Child Study Committees

The ACSD opposes the elimination of Child Study Committees as currently required by the existing regulations. VDOE’s proposal to leave the referral procedures up to LEAs removes the guarantee that parents be participants in the process.  The proposal will also eliminate the protection of timelines. 

 

Labeling

The ACSD recommends modification of the regulations to use the term emotional disability rather than emotional disturbance. The term emotional disability, though far from humane, at least has the advantage of obscuring its pejorative nature behind a veil of bureaucratic jargon. The term emotionally disturbed, on the other hand, has a real English meaning that inflicts cruel damage on children while failing to summarize the criteria for eligibility that it is intended to encompass. Similarly, the ACSD recommends modification of the regulations to use the term “intellectual disability” rather than “mental retardation.” Children do not want to be called mentally retarded, and expectations are lowered just by the use of the words.

 

Eligibility Criteria.

The ACSD opposes the definition of eligibility criteria for disabilities that exceed those defined in the federal regulations and take away flexibility from the LEAs. Such overreaching provisions may work to the disadvantage of children who would otherwise qualify for services as a child with a disability.  For example, in defining the criteria for eligibility under autism, the proposed regulations may exclude children with an autism spectrum disorder who do fit the narrow DSM autism diagnostic criteria contained in the provisions.  Federal law includes autism as a covered disability under IDEA; it does not endeavor to define the various educational criteria for the autism disability as a spectrum disorder. 

Definition of Autism
The ACSD recommends that the proposed Virginia regulation defining autism reflect that of federal regulation, which states, "A child who manifests the characteristics of autism after age three could be identified as having autism if the criteria in this definition are satisfied."  The proposed regulations substituted the word "diagnosed" for the word "identified;” the former is an improper term to use for educational purposes.  School personnel are no more qualified to diagnose autism than they are to make any other medical diagnosis.

Developmental Delay.

The ACSD opposes limiting the developmental delay category only to the ages of 2 to 5 and supports the IDEA 2004 definition of developmental delay from ages 2 to 9.  The developmental delay label is especially important for young children who benefit from early intervention, but who may not be easily categorized. Rushing to label a child’s disability may have serious long term repercussions for that child’s education and emotional development.

 

Individualized Education Program and Transition.

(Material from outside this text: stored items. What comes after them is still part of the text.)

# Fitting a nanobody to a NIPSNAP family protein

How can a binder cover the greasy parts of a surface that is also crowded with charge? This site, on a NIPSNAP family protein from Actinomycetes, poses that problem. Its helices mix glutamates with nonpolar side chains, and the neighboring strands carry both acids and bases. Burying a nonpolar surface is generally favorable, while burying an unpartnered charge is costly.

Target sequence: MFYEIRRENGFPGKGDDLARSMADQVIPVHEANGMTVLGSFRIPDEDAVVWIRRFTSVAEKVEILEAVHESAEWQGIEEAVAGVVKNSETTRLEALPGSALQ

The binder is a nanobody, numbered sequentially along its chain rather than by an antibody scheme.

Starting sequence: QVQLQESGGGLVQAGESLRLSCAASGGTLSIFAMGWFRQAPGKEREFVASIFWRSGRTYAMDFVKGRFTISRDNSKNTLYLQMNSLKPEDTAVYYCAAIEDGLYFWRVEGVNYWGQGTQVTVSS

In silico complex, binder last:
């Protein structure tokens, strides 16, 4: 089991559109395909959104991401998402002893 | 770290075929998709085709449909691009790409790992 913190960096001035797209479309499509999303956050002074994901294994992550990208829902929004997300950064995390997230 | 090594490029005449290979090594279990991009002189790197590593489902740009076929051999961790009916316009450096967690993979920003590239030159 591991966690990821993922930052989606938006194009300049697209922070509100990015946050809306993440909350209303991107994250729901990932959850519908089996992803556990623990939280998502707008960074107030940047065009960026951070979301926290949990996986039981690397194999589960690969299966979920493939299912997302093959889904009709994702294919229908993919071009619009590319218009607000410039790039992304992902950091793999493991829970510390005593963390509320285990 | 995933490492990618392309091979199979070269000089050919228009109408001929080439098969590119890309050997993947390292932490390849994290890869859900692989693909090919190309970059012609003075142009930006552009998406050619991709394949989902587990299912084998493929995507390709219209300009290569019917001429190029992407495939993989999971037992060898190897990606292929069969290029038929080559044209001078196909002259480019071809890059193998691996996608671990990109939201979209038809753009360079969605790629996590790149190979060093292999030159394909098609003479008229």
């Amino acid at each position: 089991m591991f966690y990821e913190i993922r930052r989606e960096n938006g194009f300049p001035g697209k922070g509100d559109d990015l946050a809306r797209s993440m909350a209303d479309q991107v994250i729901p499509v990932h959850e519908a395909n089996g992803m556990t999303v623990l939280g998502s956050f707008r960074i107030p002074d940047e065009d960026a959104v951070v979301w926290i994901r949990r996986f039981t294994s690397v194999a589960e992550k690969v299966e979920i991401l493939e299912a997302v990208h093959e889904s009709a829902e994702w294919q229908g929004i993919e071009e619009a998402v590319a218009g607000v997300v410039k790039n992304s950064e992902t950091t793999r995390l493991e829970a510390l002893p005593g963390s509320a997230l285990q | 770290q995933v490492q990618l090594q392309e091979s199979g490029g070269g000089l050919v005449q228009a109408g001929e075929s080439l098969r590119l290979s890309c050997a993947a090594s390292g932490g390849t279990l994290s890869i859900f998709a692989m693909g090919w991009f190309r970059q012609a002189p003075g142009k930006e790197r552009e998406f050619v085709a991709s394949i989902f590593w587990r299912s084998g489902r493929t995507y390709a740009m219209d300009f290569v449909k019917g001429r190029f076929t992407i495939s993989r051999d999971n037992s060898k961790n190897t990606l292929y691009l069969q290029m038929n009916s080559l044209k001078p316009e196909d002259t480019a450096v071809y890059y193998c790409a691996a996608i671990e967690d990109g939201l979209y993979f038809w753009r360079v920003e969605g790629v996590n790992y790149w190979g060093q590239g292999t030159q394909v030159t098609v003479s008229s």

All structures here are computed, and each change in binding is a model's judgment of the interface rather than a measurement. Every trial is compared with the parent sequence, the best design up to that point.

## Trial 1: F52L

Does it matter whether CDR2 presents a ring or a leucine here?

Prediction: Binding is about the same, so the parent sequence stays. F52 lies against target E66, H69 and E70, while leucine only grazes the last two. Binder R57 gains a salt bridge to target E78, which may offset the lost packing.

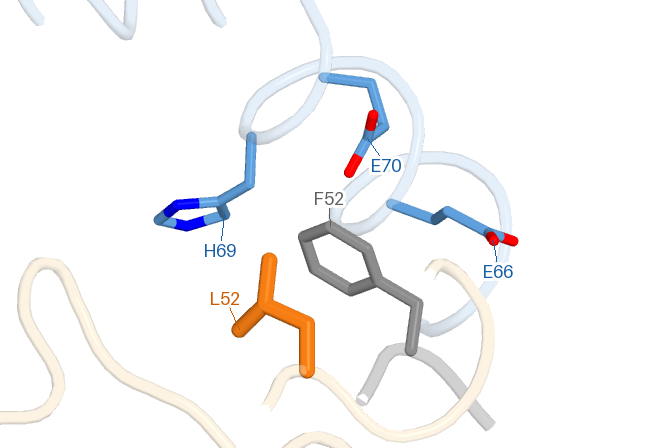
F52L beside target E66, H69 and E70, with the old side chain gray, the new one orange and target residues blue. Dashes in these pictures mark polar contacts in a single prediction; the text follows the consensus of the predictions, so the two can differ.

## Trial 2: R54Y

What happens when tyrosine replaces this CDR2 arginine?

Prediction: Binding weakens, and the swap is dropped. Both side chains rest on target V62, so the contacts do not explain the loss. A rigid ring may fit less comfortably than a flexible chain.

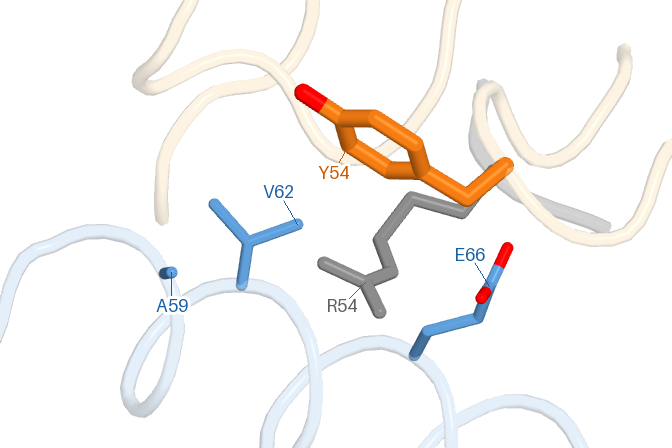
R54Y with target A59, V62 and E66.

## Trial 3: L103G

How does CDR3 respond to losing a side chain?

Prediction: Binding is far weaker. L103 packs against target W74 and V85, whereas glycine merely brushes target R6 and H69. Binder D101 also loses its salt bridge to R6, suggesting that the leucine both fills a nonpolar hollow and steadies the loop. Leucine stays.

The ACSD supports the change in regulation that exceeds the federal regulations and directs that transition services be put into effect when the child turns 14, two years younger than indicated by IDEA 2004. All IEPs should be written with the long term goal in mind; it takes many years to accumulate necessary information to plan the right curriculum and arrange for employment and independent living.

 

Finally, because the state is ceding to the local school district more power and autonomy by removing numerous provisions previously mandated, the state should require the districts to provide notice and an opportunity for public comment on their own local rules so parents can present their concerns and express their opinions, thereby assuring fair and appropriate local regulations.